Advisors and brokers should expect that once the height of the pandemic passes and life returns to normal, there’s going to be heavy scrutiny on how consumers were treated during the crisis, Maureen James, a partner in Summit Compliance Group LLC, said during a recent webinar for advisors sponsored by the National Association for Fixed Annuities (NAFA).

Many complaints may not even surface for a year or more, the consultant said. The complaint process tends to be long and it generally takes from one to three years from the time a product was sold for complaints to emerge,” James said.

“So just be aware if we get through these next three months and we don’t see complaints right out of the gate, it doesn’t mean it’s not coming. I’m not trying to [forecast] doomsday here, but you should expect that we are going to be scrutinized after the fact,” she warned.

That means sales and recommendations that may not have gotten a second look from clients or regulators in other times may come under far stricter scrutiny in the post-Covid world.

“Maybe you sold someone an investment and down the road they say, 'You know what? That wasn’t suitable,’ or ‘That client was encouraged to sell their assets at the very bottom. They sold lo.,’ We have to be extra diligent about what we’re doing, how we’re doing it and how we’re documenting it,” James said.

Advisors want to consider what it might look like in hindsight if they suggested that clients liquidate their 401(k)s at the bottom of market to purchase a product from the advisor, James added.

 

“If a regulator comes along later and wants to see all your recommendations to see if they’re suitable, they will look at trends. Did every client you met with get sold the same annuity at bottom of market? Regulators look for trends, not just individual transactions,” she warned.

It will be important that documentation can support an advisor's recommendations, showingg it was well thought out and based on long-term planning horizons.

Brokers and insurance agents are not allowed by law to provide rollover and investment advice unless they’re registered as investment advisors or reps, noted James.

She also warned advisors about using tactics that may be construed as fear-based selling. “There is a fine line between motivating someone to act and creating fear, and we need to respect that more than ever. Statements like 'the markets are going to make you destitute’ or ‘you’re going to end up on Medicaid after this’ are the types of things that will be heavily scrutinized later. We want to avoid scare tactics and exaggerated claims,” James said.

Words that will catch the attention of regulators and plaintiff attorney’ attention include "devastate," "decimate," "destroy" and "destitute," she said. Even the word “crisis” should be used in context of the virus only to avoid it being viewed as a scare tactic, she warned.

“We want to be really careful that people not being able to point back later to the fact that you used terminology to play on people’s fears so that they would buy something from you,” James said.
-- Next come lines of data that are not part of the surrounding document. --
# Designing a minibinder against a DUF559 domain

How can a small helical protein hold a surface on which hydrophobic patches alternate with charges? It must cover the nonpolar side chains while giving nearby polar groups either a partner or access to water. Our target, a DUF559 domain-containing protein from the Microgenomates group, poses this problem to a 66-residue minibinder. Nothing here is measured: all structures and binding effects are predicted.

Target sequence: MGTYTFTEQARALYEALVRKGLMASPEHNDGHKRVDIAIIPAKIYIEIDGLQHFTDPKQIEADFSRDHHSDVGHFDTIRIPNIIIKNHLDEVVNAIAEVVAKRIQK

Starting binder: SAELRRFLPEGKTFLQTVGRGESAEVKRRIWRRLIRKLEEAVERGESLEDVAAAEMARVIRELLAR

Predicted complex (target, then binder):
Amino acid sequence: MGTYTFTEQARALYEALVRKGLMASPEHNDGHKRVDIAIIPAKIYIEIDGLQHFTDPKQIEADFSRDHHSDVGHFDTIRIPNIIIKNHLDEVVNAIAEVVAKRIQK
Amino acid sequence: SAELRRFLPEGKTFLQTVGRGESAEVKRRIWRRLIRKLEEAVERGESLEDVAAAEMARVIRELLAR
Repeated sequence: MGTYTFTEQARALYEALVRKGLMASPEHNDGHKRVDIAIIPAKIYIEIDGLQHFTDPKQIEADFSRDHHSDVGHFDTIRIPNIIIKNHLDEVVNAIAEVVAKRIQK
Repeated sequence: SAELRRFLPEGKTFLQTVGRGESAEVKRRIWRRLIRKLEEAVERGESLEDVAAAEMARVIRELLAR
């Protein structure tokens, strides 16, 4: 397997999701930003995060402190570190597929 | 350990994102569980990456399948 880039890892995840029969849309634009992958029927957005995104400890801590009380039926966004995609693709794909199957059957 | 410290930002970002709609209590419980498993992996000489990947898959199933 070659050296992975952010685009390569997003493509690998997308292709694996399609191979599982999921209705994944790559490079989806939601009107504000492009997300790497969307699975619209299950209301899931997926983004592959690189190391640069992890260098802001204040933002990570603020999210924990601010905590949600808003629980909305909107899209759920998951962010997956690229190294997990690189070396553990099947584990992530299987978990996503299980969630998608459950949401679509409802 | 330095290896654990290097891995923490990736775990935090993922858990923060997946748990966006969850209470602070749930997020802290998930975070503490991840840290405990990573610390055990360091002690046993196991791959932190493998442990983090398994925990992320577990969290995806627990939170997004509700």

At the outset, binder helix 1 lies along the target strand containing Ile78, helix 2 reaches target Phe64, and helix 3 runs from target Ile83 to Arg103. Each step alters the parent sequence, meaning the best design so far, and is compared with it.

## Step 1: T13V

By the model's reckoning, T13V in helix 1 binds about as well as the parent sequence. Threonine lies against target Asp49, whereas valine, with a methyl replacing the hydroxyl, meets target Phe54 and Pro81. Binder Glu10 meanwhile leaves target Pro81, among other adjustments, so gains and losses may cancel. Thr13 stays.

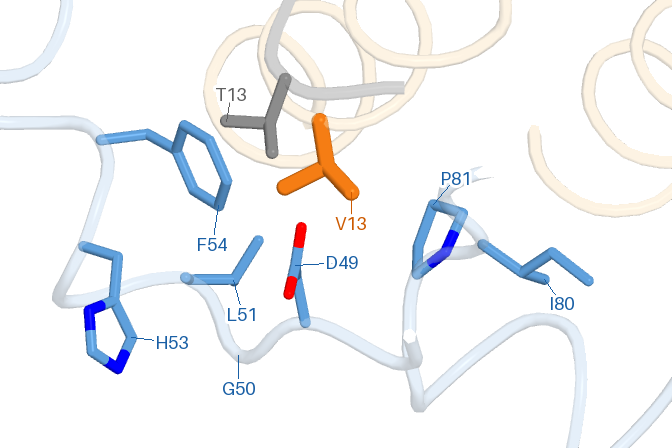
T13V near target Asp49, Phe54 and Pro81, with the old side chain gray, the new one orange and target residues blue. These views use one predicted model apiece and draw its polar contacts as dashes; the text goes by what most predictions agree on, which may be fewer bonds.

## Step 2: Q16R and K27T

One-size-fits-all approaches can also catch up to advisors, especially if clients pay the highest commissions or fees. If regulators or attorneys see you’ve made the say same pitch again and again “you’ve really just helped them win their case against you,” James said.
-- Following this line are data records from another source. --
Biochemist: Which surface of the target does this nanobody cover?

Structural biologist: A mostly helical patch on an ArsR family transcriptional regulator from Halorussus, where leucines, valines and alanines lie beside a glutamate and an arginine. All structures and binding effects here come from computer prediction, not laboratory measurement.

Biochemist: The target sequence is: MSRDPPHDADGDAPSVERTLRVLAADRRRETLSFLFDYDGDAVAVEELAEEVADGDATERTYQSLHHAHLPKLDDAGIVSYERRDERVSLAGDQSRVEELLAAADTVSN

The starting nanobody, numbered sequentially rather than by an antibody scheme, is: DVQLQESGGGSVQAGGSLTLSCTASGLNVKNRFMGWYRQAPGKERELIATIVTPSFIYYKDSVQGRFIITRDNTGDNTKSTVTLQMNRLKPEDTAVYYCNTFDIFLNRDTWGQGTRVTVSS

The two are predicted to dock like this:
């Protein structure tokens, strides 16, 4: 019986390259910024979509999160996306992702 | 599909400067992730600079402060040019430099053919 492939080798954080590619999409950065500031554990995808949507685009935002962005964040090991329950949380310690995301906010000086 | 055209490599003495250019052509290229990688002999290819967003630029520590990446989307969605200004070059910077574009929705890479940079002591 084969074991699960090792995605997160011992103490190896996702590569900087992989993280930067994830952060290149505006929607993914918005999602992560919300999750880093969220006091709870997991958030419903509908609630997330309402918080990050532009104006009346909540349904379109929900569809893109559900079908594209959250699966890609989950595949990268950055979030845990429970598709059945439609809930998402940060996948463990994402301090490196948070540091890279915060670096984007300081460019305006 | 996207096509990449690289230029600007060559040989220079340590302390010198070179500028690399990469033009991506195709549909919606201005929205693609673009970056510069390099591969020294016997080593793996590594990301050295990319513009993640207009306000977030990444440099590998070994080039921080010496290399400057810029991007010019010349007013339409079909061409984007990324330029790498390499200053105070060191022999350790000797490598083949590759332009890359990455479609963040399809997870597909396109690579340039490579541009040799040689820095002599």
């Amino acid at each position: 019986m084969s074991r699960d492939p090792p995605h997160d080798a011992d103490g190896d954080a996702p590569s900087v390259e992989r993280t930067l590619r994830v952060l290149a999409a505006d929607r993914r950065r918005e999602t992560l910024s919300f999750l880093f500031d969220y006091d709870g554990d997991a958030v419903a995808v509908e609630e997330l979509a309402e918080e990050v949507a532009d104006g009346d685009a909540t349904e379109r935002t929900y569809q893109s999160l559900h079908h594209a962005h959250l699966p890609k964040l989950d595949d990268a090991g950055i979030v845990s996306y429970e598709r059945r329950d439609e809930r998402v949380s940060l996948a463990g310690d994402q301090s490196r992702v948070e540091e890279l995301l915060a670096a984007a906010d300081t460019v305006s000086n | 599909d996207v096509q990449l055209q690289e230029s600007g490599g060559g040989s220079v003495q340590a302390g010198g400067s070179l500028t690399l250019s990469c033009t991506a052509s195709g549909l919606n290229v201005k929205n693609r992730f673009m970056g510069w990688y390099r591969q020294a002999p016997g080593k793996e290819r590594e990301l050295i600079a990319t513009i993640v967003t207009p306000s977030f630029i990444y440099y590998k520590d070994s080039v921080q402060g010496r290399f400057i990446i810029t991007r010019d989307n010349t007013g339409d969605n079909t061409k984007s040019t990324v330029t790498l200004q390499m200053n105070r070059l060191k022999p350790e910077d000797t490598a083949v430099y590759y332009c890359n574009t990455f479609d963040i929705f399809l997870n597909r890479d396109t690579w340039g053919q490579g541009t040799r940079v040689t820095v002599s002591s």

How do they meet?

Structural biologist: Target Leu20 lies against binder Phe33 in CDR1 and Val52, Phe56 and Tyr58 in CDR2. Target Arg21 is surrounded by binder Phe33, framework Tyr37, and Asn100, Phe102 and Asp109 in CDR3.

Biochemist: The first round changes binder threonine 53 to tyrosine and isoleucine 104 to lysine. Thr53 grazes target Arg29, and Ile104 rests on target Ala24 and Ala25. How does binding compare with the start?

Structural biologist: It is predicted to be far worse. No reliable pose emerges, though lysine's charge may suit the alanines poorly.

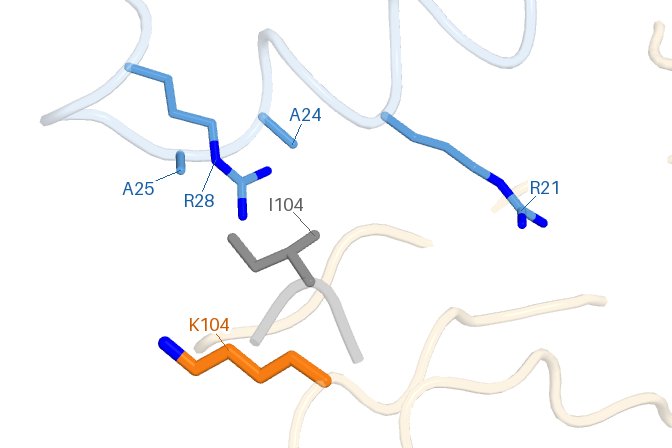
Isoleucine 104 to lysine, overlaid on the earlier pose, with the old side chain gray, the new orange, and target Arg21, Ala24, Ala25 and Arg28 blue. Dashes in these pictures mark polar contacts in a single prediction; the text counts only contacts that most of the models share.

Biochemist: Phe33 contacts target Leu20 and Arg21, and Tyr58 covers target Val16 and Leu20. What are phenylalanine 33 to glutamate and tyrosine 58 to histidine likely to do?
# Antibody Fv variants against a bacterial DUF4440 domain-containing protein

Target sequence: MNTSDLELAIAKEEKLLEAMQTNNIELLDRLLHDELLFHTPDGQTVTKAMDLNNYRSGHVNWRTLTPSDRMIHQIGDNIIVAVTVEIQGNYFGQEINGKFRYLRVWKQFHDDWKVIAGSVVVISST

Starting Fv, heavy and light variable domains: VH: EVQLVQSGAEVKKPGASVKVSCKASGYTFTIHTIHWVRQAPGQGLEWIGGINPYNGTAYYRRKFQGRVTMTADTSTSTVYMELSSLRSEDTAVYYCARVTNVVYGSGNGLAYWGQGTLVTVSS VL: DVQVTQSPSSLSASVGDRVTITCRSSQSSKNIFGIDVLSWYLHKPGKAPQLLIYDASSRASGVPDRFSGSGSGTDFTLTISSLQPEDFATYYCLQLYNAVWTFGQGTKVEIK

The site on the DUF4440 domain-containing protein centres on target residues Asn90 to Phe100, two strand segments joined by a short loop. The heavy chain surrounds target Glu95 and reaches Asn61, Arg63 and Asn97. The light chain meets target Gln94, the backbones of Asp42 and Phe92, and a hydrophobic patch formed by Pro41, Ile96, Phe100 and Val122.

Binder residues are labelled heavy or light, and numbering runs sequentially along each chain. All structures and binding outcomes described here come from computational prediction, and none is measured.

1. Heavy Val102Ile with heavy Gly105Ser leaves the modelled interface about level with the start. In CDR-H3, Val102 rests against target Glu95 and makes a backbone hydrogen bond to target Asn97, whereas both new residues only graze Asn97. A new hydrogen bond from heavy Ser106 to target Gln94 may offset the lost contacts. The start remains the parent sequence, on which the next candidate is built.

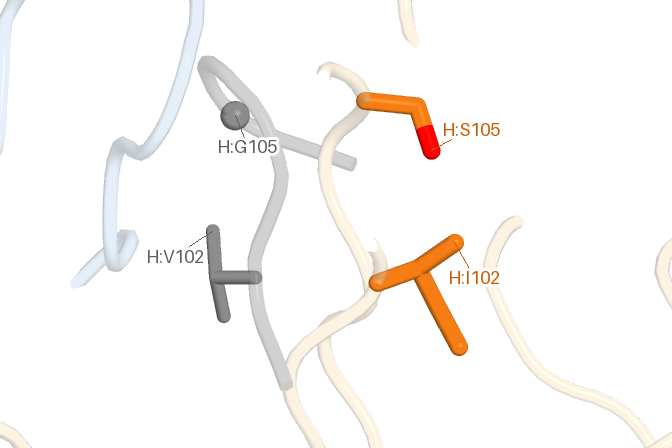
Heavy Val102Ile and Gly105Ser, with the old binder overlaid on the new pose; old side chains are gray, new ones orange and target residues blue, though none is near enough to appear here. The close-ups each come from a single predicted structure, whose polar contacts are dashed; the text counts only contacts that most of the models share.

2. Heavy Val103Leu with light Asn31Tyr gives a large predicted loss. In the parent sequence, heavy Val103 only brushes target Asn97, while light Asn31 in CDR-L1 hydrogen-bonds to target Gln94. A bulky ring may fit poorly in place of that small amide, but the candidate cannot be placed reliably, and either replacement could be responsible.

“These risks are magnified right now,” added James, who also encouraged advisors to take a hard look at all of their advertising to ensure nothing rings false or incomplete in the new, virtual environment required by the pandemic. Even webinars can get risky if you’re used to providing them in person and aren’t using your typical handouts and white board, she said.
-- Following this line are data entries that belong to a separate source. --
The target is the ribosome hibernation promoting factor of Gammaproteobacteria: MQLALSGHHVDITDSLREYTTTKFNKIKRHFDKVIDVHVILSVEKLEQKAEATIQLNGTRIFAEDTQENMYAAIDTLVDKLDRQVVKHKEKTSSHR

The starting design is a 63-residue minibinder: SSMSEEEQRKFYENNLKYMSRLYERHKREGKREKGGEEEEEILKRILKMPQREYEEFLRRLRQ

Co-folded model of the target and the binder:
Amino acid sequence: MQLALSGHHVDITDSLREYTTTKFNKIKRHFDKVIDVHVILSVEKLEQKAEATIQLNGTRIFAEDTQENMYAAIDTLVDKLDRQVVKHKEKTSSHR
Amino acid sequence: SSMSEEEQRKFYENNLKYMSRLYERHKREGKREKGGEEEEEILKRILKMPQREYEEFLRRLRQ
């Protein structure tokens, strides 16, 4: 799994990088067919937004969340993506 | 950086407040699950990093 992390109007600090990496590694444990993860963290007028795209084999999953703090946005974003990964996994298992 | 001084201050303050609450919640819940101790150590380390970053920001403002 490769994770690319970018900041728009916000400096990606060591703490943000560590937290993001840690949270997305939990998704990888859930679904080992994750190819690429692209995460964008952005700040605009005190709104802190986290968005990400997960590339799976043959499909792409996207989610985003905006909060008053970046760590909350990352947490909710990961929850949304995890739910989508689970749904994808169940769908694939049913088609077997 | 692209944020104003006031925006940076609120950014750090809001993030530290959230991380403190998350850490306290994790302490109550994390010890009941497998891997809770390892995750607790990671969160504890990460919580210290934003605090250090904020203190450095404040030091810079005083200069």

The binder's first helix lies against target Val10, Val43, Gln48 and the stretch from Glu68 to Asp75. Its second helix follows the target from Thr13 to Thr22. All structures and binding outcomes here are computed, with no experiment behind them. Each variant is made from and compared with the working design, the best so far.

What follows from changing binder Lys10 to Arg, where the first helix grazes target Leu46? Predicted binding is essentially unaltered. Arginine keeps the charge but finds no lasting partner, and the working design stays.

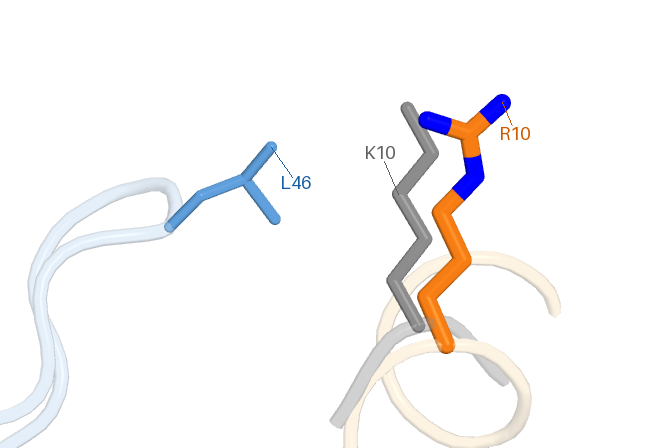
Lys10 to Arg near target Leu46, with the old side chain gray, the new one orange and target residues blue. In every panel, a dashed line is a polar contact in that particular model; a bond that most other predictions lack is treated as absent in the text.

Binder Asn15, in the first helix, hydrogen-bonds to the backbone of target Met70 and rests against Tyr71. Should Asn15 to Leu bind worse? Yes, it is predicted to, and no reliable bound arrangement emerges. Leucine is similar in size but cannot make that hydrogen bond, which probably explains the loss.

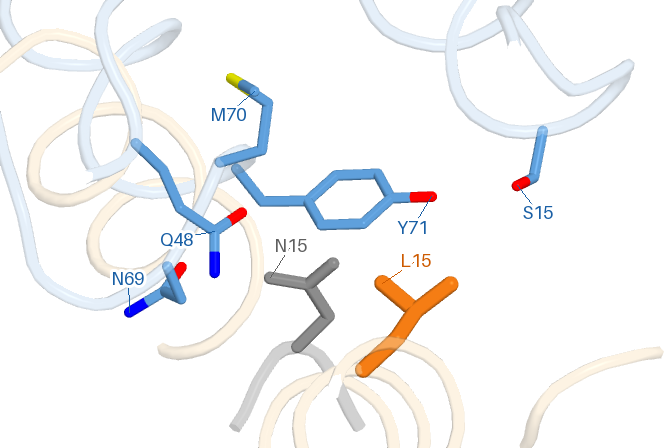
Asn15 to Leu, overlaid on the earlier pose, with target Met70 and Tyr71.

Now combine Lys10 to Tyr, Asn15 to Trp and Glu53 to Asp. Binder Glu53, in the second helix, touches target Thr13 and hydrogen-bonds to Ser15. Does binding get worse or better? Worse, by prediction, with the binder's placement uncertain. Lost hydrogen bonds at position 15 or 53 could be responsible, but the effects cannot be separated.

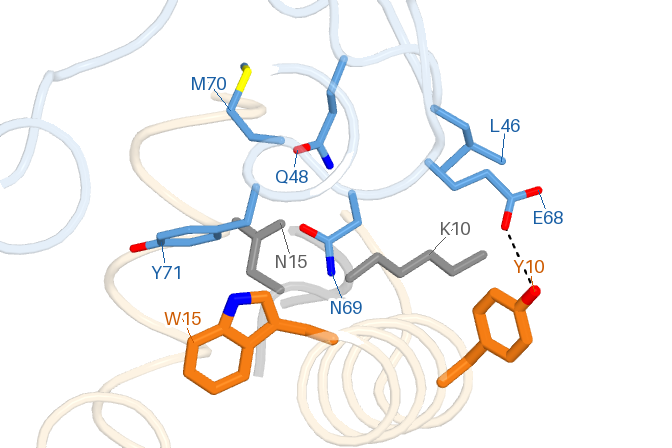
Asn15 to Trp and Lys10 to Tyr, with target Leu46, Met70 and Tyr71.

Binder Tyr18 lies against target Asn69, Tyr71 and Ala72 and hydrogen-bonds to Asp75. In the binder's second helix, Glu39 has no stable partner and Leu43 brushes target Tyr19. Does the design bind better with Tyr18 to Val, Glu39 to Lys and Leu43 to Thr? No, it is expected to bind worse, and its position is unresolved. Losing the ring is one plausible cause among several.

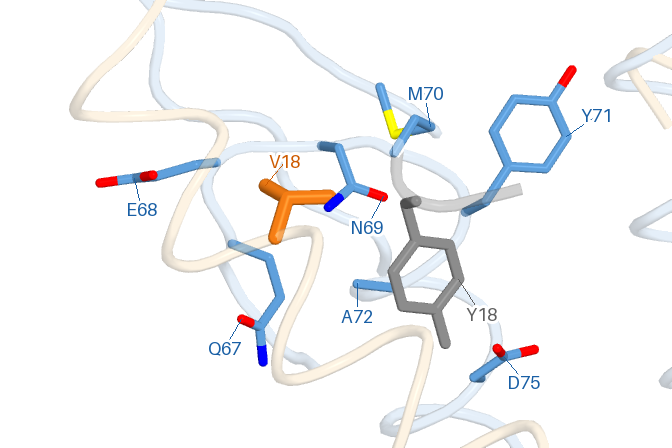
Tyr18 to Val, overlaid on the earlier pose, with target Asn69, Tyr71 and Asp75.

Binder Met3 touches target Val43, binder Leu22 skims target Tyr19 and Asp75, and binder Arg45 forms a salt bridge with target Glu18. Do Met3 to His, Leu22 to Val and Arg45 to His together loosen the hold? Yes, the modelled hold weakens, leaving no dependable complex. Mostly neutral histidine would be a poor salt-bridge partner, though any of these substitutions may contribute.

“Regulators will look at your advertising as advice and written documentation. It’s either going to help you or hurt you in most cases. We want to look at exactly what you’re are putting in writing and how you’re representing products to investors. .... If you’re pushing the envelope, even a little bit, it is time to pull back,” she added.

The consultant also warned advisors about disparaging other financial professionals. “Now is not the time to say, ‘The financial advisor who sold you that mutual fund had no idea what he was doing. That was not right for you.’ Not only is it not good business, it’s not legal to disparage other financial professionals and or products,” said James, who cited the potential for libel and slander charges.